MATERIAL FOR THIS TASK: Begin
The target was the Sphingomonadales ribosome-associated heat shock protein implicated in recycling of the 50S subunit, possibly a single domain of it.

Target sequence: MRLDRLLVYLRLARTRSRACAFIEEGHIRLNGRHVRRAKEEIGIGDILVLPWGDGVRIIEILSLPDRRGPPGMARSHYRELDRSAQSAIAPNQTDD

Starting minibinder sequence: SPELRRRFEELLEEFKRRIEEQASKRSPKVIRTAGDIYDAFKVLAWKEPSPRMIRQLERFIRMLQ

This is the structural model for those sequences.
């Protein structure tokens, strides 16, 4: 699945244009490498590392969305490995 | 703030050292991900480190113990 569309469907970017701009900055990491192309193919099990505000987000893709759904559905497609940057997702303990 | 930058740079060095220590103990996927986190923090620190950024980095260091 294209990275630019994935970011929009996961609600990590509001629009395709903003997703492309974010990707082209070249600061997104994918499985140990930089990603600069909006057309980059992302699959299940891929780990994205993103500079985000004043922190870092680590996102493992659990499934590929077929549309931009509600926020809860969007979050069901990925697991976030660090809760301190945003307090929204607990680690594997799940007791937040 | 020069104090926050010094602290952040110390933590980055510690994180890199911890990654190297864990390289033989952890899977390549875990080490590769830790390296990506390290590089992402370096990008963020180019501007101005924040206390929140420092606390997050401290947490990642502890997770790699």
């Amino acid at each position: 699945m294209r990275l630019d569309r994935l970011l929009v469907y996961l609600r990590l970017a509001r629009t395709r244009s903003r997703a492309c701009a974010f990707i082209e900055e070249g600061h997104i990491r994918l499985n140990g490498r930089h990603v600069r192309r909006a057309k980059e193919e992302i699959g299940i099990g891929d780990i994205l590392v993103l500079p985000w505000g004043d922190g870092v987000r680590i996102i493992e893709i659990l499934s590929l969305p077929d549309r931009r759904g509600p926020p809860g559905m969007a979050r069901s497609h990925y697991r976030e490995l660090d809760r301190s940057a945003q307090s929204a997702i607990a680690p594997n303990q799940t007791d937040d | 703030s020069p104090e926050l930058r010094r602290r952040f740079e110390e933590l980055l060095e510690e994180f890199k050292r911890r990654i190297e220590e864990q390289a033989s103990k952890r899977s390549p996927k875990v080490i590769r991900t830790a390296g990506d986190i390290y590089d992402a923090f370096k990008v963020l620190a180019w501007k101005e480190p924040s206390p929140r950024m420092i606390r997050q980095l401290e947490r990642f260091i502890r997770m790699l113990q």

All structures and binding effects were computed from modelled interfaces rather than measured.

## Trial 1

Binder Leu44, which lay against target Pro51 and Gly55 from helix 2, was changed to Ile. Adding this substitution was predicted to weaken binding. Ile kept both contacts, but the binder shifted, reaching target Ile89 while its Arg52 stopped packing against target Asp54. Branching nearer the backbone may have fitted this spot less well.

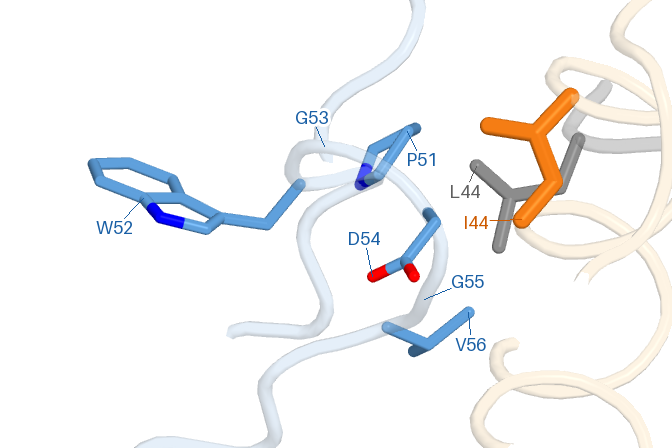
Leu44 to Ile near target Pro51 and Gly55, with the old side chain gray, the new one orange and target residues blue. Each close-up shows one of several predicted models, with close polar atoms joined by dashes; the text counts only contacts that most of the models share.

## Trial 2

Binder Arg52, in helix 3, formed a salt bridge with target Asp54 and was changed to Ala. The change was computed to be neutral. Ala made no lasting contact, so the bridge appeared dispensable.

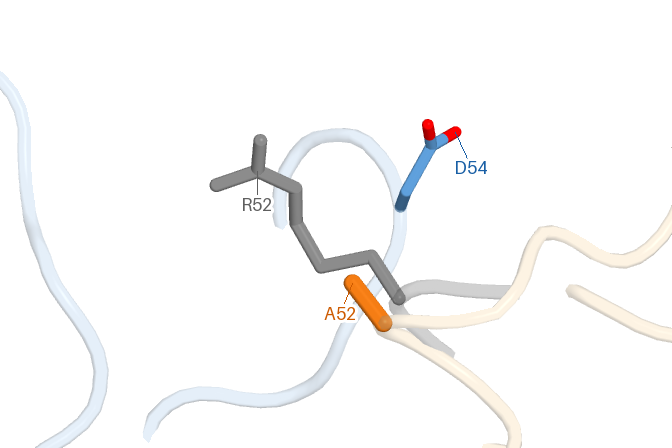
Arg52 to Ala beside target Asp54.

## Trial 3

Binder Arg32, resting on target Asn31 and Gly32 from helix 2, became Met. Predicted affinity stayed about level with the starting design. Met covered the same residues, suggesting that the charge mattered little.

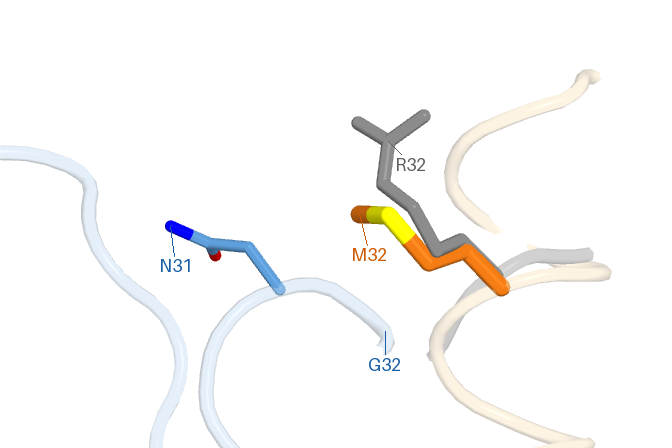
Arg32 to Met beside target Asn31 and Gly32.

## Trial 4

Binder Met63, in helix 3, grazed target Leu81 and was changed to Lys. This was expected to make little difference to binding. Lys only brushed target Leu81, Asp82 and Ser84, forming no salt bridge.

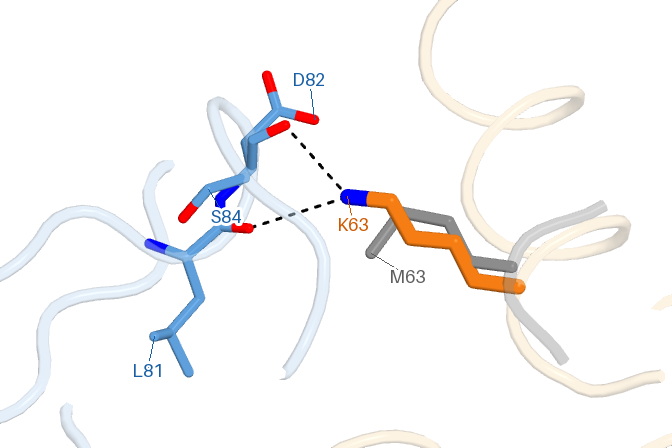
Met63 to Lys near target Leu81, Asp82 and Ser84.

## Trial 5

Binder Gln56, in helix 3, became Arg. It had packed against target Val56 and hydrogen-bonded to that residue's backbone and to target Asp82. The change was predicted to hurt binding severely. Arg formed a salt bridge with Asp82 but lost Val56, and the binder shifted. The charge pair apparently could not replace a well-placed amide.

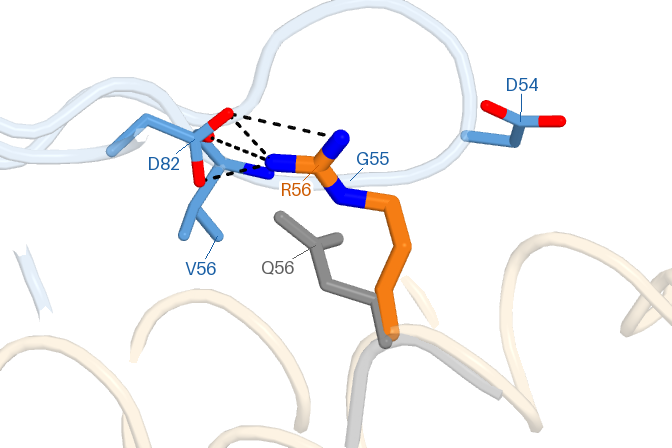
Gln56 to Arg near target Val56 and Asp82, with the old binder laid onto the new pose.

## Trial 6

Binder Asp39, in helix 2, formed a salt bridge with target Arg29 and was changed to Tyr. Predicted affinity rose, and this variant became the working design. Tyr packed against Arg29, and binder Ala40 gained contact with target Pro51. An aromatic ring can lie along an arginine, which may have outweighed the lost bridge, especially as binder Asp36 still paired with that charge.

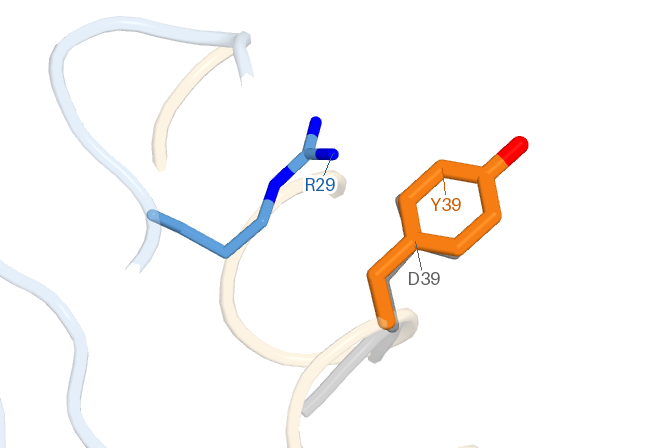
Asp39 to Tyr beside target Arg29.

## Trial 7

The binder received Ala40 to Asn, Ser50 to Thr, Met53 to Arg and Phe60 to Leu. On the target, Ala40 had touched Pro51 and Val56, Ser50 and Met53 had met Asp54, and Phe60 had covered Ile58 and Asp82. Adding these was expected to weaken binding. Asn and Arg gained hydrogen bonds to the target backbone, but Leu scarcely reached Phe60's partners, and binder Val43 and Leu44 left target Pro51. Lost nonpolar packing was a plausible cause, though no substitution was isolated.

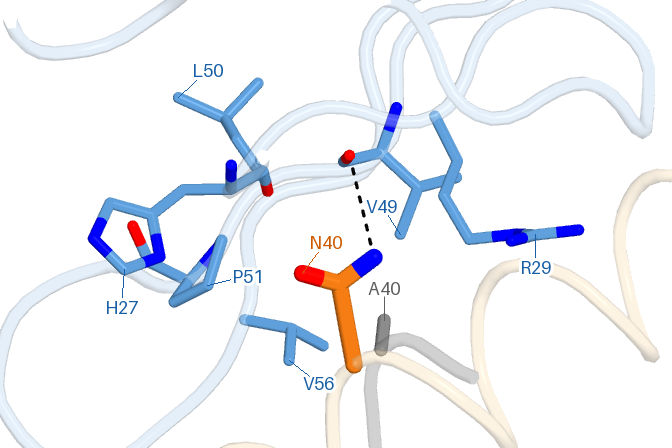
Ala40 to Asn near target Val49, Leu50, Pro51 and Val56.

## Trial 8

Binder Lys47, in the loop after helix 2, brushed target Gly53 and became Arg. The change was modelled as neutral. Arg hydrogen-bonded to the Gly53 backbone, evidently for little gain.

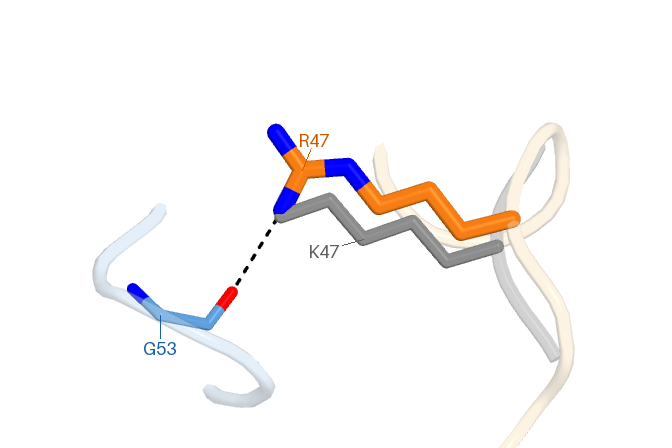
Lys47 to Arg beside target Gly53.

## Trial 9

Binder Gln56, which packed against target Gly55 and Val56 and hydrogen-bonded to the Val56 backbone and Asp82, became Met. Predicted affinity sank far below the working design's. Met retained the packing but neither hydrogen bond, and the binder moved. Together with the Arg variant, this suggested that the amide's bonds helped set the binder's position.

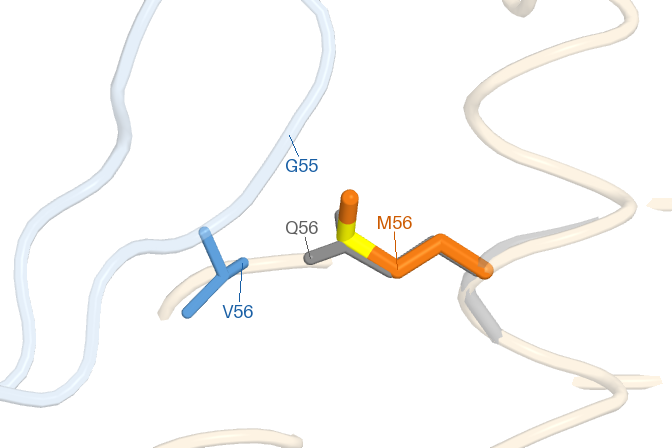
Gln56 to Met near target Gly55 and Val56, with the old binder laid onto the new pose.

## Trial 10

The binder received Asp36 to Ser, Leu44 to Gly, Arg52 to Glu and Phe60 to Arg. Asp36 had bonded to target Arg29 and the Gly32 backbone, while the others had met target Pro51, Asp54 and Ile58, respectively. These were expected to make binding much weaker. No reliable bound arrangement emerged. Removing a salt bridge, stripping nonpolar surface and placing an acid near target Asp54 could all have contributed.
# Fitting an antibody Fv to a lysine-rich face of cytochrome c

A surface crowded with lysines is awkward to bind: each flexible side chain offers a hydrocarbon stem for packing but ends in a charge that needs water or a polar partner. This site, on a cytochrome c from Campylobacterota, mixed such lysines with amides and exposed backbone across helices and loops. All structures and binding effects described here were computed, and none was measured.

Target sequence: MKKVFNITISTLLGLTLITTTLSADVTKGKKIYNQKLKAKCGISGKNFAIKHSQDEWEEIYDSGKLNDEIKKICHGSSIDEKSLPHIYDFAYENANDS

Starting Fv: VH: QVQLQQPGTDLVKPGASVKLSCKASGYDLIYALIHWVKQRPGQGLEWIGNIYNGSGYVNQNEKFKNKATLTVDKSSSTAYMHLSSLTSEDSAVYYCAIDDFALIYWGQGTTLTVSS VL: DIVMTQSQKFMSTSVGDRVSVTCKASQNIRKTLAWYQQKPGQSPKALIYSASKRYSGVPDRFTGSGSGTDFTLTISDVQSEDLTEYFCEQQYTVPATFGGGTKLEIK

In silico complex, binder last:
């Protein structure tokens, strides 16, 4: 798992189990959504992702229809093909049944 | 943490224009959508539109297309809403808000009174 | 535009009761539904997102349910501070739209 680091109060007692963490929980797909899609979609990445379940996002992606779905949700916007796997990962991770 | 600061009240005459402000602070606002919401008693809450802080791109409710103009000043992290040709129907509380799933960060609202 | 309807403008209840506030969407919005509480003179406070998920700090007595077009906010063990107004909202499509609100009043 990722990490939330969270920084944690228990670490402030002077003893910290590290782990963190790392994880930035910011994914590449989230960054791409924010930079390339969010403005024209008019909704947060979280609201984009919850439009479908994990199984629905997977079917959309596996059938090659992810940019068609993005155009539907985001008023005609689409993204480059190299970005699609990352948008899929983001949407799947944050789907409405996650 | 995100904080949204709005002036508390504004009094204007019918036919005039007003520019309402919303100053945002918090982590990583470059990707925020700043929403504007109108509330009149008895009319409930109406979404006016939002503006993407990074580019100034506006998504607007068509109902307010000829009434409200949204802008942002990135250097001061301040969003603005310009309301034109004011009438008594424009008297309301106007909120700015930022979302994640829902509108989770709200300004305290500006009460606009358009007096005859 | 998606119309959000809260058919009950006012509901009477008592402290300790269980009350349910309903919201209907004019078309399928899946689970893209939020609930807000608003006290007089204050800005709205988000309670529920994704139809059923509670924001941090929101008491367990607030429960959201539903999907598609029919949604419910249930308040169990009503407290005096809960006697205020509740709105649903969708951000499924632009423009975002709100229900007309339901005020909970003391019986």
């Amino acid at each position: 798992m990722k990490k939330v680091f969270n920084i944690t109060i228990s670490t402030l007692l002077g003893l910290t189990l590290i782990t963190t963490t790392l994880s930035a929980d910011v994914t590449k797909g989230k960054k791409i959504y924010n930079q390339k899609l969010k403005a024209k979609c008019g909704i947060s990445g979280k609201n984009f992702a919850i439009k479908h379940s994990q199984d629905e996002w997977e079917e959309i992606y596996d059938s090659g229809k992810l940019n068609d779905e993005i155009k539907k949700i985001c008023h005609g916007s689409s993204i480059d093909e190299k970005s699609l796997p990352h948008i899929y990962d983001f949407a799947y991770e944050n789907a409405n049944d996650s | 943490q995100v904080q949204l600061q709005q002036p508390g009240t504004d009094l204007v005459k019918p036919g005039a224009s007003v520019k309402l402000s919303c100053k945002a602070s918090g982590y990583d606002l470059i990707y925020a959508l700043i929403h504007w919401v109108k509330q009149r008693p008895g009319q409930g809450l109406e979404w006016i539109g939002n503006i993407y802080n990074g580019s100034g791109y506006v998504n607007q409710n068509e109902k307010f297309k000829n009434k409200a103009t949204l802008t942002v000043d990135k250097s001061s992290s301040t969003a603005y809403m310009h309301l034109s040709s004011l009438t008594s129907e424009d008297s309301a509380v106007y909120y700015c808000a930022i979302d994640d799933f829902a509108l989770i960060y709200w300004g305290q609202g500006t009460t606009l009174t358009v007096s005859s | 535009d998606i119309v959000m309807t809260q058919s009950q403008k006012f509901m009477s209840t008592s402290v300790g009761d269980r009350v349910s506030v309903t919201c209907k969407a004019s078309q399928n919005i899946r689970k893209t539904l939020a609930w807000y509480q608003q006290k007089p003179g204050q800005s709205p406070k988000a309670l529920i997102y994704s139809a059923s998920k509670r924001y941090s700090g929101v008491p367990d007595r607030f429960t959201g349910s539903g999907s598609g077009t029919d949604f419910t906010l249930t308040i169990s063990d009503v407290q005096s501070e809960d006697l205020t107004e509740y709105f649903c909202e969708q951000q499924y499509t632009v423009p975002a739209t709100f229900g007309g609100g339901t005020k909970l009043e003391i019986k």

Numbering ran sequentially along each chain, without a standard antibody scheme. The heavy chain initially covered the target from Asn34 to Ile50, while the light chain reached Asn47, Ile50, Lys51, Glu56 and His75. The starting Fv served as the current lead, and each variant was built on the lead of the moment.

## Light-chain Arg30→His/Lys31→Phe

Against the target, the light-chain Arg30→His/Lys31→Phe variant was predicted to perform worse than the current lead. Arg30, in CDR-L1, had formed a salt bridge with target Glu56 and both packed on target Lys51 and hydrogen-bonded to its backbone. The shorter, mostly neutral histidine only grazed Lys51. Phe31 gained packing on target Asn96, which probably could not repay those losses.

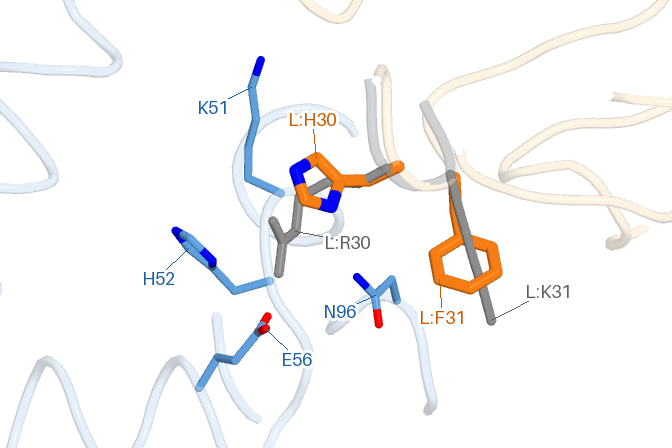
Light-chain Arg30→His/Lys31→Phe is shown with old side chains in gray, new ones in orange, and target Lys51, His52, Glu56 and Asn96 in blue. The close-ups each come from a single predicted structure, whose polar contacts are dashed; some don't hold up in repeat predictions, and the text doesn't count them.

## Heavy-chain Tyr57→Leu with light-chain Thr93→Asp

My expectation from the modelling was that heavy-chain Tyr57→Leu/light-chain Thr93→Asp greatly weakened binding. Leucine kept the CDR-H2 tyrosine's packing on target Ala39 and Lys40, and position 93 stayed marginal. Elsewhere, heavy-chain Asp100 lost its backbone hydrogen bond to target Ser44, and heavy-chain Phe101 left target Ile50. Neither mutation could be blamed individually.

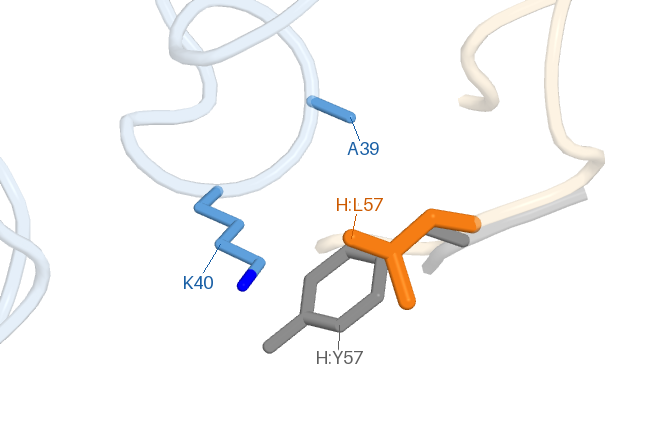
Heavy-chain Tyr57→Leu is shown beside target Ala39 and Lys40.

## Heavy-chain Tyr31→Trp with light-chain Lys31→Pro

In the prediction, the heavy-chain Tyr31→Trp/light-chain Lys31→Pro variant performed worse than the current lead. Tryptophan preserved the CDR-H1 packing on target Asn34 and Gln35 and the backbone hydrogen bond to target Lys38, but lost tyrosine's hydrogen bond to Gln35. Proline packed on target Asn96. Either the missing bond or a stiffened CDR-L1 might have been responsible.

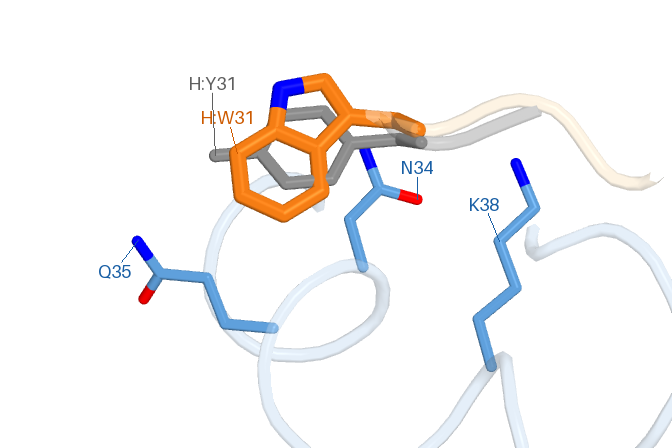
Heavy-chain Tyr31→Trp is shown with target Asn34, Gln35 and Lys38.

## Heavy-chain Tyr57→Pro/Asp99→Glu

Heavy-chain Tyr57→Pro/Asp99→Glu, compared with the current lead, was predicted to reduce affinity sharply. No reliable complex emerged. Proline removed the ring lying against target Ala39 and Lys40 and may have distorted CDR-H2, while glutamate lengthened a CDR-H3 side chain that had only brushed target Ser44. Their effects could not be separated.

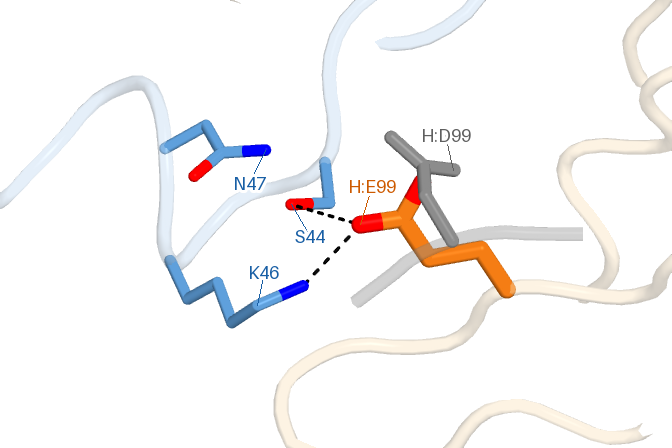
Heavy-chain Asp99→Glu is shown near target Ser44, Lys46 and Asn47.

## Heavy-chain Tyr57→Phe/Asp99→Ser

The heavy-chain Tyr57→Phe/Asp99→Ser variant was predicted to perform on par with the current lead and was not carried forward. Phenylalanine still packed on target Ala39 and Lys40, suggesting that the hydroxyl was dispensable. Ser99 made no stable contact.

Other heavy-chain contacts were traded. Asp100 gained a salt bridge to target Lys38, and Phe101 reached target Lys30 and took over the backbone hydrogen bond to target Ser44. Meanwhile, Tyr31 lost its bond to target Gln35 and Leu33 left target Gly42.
MATERIAL FOR THIS TASK: End
## TASK BRIEF
Copy out each line of the material above, word for word, from the first down to the line containing "This is the". Add nothing.

## TASK RESULT
The target was the Sphingomonadales ribosome-associated heat shock protein implicated in recycling of the 50S subunit, possibly a single domain of it.

Target sequence: MRLDRLLVYLRLARTRSRACAFIEEGHIRLNGRHVRRAKEEIGIGDILVLPWGDGVRIIEILSLPDRRGPPGMARSHYRELDRSAQSAIAPNQTDD

Starting minibinder sequence: SPELRRRFEELLEEFKRRIEEQASKRSPKVIRTAGDIYDAFKVLAWKEPSPRMIRQLERFIRMLQ

This is the structural model for those sequences.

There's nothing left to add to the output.